Find every line below that contains the word "lysine" and copy it out.
··· Extracted material
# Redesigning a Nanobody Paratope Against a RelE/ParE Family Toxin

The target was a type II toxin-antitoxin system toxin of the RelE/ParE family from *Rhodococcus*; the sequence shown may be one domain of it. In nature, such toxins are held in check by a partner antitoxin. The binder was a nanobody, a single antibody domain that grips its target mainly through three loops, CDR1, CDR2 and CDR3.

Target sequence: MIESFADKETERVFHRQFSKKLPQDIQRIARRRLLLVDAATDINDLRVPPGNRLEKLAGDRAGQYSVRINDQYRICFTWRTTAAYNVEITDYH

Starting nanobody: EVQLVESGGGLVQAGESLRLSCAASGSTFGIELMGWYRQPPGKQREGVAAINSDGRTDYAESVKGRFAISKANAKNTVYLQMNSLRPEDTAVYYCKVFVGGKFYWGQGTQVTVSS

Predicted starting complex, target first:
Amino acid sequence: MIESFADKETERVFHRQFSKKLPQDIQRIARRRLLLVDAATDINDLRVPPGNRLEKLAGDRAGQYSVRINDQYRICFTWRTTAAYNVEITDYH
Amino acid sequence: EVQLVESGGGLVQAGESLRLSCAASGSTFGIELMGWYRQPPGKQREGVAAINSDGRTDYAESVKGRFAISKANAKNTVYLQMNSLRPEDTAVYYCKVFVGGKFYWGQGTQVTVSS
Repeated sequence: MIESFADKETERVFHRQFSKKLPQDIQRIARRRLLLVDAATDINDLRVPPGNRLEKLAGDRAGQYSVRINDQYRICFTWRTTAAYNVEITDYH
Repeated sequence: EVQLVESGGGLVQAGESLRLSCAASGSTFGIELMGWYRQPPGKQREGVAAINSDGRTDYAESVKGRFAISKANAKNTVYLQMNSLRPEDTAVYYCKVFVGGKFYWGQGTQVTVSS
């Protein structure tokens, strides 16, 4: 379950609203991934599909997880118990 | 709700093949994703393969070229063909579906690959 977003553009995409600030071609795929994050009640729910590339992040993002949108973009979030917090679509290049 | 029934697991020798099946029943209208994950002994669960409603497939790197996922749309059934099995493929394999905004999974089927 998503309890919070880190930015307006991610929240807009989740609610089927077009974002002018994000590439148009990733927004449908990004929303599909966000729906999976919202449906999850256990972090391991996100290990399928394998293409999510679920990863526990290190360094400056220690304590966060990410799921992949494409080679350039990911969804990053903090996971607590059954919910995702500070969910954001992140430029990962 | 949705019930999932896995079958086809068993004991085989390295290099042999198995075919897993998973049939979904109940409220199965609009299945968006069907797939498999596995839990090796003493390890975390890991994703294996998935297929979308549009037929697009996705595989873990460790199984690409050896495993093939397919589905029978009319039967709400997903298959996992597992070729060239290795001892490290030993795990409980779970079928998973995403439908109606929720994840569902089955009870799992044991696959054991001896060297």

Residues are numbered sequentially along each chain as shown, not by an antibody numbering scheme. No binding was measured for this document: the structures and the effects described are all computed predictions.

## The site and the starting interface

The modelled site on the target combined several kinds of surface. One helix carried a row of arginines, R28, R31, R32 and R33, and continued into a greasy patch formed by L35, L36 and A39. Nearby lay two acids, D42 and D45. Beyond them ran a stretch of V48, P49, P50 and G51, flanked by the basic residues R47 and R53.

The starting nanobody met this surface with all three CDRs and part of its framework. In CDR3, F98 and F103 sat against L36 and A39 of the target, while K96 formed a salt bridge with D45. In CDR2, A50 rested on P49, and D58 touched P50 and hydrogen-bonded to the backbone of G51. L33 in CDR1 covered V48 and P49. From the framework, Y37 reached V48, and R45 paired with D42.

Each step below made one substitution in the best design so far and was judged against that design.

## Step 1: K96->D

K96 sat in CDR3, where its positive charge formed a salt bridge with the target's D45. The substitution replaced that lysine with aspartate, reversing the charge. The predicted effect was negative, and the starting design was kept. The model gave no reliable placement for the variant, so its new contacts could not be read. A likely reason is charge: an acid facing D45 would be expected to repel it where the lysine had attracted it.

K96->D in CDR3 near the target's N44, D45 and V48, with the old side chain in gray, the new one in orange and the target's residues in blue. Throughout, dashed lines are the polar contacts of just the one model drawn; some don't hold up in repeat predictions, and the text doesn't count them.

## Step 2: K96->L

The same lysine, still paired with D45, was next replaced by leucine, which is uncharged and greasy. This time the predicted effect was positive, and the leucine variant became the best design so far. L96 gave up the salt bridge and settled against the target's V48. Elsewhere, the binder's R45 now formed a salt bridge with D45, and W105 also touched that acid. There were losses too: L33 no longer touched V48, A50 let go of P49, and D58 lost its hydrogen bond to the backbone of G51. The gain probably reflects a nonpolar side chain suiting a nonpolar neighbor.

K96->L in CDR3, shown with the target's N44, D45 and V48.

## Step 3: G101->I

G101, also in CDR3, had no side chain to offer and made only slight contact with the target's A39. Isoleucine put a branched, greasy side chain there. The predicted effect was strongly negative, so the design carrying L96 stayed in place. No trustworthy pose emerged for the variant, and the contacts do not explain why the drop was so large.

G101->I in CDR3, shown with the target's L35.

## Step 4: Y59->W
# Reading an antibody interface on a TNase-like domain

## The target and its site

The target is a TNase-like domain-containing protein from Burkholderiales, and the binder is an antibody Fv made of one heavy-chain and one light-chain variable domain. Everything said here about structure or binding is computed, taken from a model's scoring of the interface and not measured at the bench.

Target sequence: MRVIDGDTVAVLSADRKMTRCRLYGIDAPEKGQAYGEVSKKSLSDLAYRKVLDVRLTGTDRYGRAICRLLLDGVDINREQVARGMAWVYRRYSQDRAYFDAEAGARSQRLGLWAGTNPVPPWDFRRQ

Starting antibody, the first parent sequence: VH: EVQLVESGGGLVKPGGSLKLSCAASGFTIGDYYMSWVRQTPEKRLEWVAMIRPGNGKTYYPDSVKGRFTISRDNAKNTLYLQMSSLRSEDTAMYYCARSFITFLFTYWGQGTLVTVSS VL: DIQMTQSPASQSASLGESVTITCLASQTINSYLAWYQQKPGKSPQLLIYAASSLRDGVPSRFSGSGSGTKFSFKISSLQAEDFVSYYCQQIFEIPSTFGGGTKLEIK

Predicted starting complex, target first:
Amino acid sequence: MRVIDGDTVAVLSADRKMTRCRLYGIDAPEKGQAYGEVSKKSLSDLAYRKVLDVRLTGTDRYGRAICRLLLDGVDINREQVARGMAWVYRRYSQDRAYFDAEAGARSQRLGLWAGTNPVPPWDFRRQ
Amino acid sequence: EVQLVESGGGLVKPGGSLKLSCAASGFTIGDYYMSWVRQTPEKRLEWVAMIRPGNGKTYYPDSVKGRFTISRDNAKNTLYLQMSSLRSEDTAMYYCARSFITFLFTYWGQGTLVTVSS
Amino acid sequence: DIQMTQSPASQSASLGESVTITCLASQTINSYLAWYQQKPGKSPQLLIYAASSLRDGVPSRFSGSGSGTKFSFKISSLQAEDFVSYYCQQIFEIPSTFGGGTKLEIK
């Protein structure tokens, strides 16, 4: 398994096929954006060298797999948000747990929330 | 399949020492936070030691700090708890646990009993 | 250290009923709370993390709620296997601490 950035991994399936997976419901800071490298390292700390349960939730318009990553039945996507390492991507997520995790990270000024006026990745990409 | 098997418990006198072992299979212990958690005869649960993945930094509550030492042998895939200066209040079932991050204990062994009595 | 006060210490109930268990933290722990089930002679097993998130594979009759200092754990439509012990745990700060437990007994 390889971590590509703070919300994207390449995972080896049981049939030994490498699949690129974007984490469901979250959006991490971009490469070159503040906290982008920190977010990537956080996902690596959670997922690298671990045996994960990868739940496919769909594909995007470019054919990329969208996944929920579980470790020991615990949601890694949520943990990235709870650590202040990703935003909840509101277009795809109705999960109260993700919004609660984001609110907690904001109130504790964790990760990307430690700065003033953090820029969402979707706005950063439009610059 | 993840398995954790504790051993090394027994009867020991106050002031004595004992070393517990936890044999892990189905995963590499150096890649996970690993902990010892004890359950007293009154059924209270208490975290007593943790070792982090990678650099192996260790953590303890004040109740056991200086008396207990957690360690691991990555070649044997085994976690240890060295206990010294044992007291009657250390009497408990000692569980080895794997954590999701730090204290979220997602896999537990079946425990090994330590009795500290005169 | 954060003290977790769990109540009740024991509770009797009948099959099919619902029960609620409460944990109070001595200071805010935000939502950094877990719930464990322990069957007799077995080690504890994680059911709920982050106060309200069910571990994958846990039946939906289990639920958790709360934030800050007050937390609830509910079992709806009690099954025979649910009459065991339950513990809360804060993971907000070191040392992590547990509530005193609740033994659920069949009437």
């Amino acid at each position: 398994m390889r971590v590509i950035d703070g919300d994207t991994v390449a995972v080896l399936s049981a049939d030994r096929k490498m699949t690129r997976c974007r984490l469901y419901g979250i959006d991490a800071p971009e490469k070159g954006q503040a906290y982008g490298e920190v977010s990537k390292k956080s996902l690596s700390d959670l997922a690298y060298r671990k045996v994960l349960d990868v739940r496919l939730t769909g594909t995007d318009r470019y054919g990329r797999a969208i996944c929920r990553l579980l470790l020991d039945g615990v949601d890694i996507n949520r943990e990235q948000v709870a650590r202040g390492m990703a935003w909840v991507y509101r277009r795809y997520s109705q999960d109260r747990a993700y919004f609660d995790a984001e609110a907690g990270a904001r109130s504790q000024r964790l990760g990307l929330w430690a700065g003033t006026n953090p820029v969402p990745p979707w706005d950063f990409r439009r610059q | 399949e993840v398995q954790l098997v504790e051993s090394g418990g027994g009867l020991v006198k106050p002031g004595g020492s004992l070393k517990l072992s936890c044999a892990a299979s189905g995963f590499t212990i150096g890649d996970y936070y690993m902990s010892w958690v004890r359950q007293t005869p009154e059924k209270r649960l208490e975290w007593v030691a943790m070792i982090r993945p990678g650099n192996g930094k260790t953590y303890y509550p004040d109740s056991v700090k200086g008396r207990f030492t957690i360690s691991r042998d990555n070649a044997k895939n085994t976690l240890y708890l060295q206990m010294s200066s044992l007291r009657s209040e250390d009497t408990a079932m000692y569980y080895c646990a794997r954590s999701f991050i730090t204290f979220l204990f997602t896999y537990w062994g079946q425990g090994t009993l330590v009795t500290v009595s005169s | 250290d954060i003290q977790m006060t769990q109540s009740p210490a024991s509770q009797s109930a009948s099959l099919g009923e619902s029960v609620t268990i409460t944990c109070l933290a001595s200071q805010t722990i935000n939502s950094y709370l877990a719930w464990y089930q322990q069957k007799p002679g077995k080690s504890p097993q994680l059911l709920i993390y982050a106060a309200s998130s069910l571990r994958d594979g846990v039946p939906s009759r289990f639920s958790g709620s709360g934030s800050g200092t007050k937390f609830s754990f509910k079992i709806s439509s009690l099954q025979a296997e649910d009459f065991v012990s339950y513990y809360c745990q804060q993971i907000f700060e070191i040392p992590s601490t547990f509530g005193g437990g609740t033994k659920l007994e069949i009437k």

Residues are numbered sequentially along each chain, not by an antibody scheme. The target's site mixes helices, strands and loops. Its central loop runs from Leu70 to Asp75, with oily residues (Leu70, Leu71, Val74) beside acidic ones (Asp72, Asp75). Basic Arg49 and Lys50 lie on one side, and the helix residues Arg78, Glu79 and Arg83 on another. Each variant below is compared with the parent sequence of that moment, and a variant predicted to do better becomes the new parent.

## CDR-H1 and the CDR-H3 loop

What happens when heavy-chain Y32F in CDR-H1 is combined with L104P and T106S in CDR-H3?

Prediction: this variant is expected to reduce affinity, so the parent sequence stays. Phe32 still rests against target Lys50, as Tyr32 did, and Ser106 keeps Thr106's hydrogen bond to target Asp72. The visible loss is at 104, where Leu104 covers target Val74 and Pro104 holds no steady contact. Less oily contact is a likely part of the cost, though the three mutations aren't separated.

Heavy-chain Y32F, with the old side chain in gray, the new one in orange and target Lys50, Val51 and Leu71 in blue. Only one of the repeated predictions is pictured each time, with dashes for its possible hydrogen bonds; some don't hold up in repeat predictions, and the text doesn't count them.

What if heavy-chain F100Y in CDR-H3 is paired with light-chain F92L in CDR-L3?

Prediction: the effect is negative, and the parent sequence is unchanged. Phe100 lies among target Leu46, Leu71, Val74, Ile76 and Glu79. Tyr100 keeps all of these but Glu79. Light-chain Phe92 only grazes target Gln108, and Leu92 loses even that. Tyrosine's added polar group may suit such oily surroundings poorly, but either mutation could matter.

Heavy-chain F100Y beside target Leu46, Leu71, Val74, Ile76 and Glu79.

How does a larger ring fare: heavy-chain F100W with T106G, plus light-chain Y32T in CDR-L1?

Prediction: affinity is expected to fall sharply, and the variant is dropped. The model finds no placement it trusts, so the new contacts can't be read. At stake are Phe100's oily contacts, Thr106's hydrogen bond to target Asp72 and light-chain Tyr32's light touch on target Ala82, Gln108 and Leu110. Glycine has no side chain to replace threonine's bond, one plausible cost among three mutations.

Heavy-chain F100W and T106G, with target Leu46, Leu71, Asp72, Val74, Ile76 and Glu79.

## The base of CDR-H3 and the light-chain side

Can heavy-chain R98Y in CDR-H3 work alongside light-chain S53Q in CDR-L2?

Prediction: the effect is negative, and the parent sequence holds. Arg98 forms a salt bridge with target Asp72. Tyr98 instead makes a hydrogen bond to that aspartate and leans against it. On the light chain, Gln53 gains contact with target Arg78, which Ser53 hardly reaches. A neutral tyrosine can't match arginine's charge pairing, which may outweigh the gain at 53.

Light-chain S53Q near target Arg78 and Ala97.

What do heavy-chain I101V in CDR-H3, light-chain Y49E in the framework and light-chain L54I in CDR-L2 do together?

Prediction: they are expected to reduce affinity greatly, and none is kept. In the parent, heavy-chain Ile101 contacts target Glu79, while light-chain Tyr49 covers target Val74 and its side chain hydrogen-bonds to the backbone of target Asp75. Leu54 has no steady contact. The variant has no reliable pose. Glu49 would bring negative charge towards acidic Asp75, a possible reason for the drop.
······
> Task answer
K96 sat in CDR3, where its positive charge formed a salt bridge with the target's D45. The substitution replaced that lysine with aspartate, reversing the charge. The predicted effect was negative, and the starting design was kept. The model gave no reliable placement for the variant, so its new contacts could not be read. A likely reason is charge: an acid facing D45 would be expected to repel it where the lysine had attracted it.
The same lysine, still paired with D45, was next replaced by leucine, which is uncharged and greasy. This time the predicted effect was positive, and the leucine variant became the best design so far. L96 gave up the salt bridge and settled against the target's V48. Elsewhere, the binder's R45 now formed a salt bridge with D45, and W105 also touched that acid. There were losses too: L33 no longer touched V48, A50 let go of P49, and D58 lost its hydrogen bond to the backbone of G51. The gain probably reflects a nonpolar side chain suiting a nonpolar neighbor.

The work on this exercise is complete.